Dataset records:
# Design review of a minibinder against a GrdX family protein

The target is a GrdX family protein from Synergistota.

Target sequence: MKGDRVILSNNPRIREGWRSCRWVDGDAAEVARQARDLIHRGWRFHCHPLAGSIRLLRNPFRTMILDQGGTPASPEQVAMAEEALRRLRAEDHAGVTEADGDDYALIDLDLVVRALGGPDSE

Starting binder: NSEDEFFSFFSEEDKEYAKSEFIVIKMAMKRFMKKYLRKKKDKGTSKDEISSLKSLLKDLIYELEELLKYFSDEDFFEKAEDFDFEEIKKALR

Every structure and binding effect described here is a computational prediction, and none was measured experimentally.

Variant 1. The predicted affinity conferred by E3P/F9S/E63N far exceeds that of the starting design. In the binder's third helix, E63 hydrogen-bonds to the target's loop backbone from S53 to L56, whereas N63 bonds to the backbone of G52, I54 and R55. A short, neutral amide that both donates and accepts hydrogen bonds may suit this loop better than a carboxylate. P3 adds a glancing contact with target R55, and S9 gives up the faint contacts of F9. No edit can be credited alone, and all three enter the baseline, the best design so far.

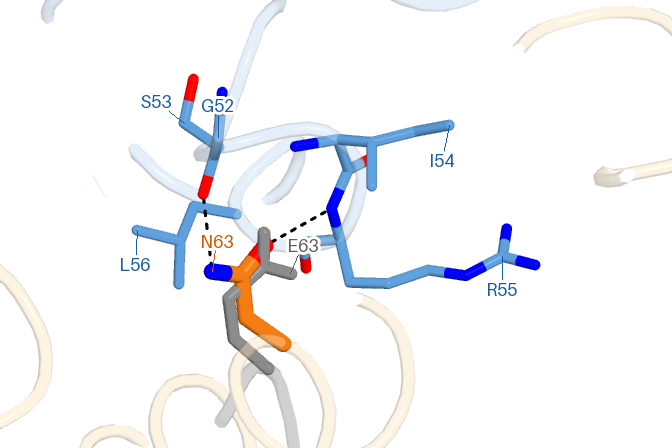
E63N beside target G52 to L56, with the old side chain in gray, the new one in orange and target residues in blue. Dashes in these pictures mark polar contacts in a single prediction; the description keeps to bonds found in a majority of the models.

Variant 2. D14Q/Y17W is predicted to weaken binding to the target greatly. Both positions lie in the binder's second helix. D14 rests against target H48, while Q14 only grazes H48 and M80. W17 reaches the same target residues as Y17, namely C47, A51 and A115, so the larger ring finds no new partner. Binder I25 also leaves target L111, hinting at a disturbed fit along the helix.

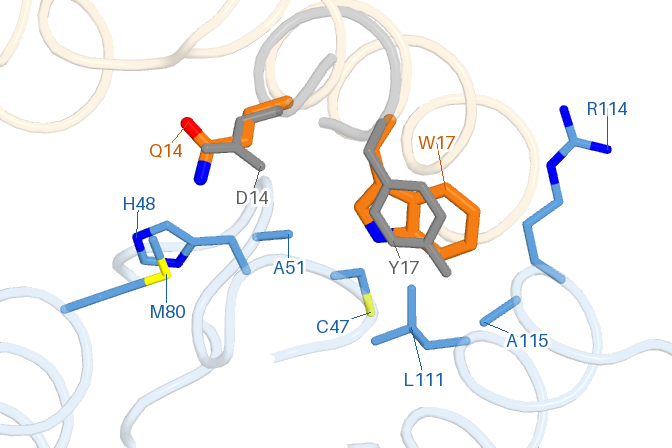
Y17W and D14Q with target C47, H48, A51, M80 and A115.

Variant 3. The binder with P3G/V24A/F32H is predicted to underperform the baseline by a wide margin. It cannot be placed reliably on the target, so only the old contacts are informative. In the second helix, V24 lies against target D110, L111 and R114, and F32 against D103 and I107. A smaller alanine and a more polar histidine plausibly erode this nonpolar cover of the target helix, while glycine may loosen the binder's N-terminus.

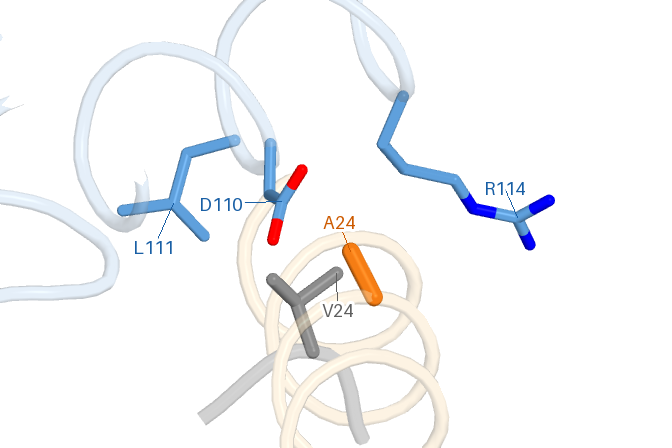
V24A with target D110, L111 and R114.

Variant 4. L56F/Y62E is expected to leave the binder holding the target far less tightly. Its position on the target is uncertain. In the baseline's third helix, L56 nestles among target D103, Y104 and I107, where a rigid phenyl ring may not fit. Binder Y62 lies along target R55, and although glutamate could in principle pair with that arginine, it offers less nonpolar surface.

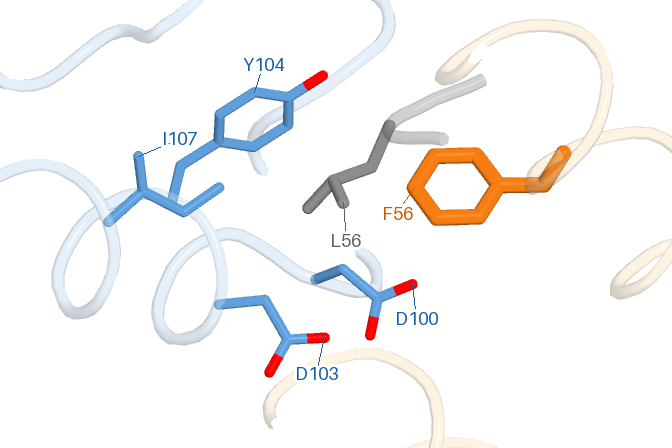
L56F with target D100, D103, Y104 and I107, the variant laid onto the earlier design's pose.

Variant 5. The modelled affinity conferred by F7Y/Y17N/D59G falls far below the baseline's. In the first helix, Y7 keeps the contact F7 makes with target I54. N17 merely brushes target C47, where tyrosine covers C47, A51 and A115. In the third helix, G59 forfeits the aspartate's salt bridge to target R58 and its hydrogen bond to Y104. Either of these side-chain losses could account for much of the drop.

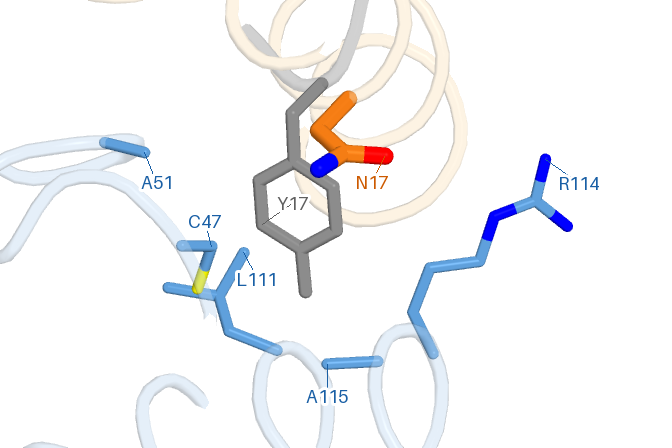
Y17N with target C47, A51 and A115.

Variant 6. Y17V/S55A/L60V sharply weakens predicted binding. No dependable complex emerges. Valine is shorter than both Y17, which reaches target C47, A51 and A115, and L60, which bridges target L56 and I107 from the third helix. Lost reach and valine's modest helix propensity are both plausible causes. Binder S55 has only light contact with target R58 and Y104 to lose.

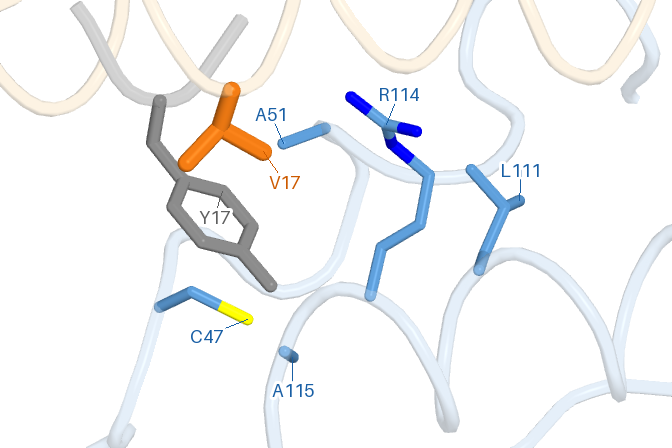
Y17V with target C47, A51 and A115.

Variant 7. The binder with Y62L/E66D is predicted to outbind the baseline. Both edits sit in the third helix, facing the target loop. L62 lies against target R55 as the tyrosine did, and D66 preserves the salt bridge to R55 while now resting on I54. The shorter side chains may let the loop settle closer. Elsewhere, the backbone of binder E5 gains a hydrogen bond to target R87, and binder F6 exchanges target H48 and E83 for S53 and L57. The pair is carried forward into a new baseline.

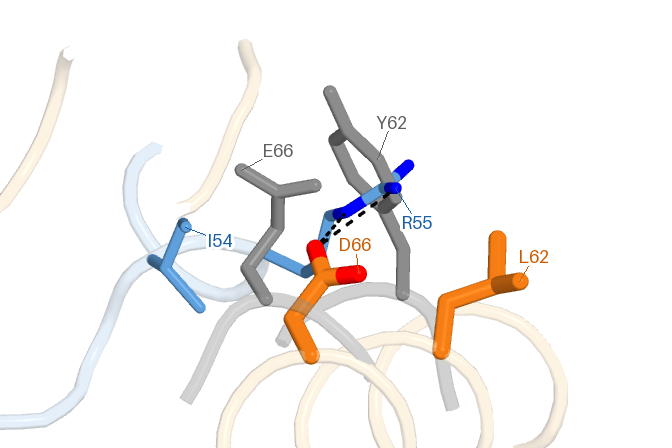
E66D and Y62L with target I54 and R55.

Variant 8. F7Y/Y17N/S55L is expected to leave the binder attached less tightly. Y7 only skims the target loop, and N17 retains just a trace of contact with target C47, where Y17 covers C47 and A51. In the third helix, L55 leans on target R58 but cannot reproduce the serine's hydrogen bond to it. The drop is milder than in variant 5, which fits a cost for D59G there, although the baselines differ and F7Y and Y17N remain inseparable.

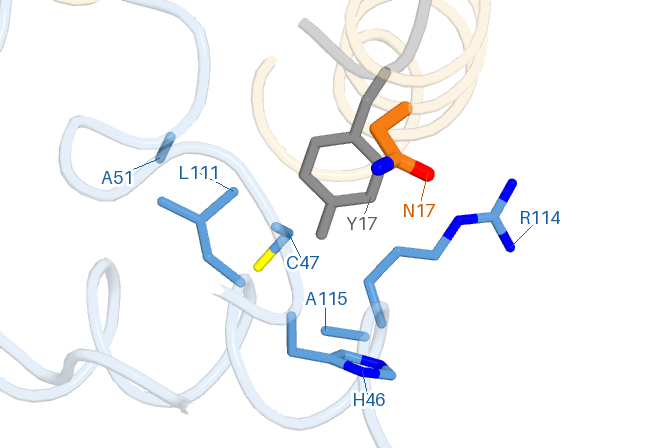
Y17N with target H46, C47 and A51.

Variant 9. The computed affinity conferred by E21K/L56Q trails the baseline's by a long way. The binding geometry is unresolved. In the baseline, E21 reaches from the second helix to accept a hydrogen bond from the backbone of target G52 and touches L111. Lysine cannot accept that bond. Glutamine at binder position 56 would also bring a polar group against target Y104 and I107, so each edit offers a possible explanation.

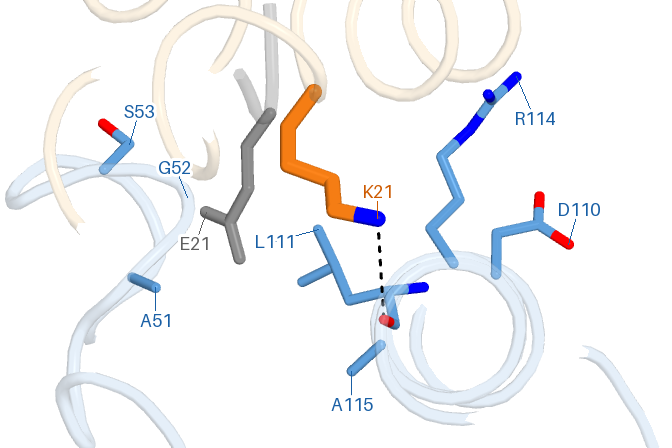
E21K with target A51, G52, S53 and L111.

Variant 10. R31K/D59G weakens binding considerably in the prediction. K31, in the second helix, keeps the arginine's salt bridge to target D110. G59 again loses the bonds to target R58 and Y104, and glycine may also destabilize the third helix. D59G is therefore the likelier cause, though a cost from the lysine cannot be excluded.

WHAT YOU SHOULD DO:
Keep to the lines above from the line with "Variant 3. The" to the line with "Y17N with target C47, A51 and A115.", and set down exactly those, inclusive, with nothing else and every picture left out.

ANSWER SECTION:
Variant 3. The binder with P3G/V24A/F32H is predicted to underperform the baseline by a wide margin. It cannot be placed reliably on the target, so only the old contacts are informative. In the second helix, V24 lies against target D110, L111 and R114, and F32 against D103 and I107. A smaller alanine and a more polar histidine plausibly erode this nonpolar cover of the target helix, while glycine may loosen the binder's N-terminus.

V24A with target D110, L111 and R114.

Variant 4. L56F/Y62E is expected to leave the binder holding the target far less tightly. Its position on the target is uncertain. In the baseline's third helix, L56 nestles among target D103, Y104 and I107, where a rigid phenyl ring may not fit. Binder Y62 lies along target R55, and although glutamate could in principle pair with that arginine, it offers less nonpolar surface.

L56F with target D100, D103, Y104 and I107, the variant laid onto the earlier design's pose.

Variant 5. The modelled affinity conferred by F7Y/Y17N/D59G falls far below the baseline's. In the first helix, Y7 keeps the contact F7 makes with target I54. N17 merely brushes target C47, where tyrosine covers C47, A51 and A115. In the third helix, G59 forfeits the aspartate's salt bridge to target R58 and its hydrogen bond to Y104. Either of these side-chain losses could account for much of the drop.

Y17N with target C47, A51 and A115.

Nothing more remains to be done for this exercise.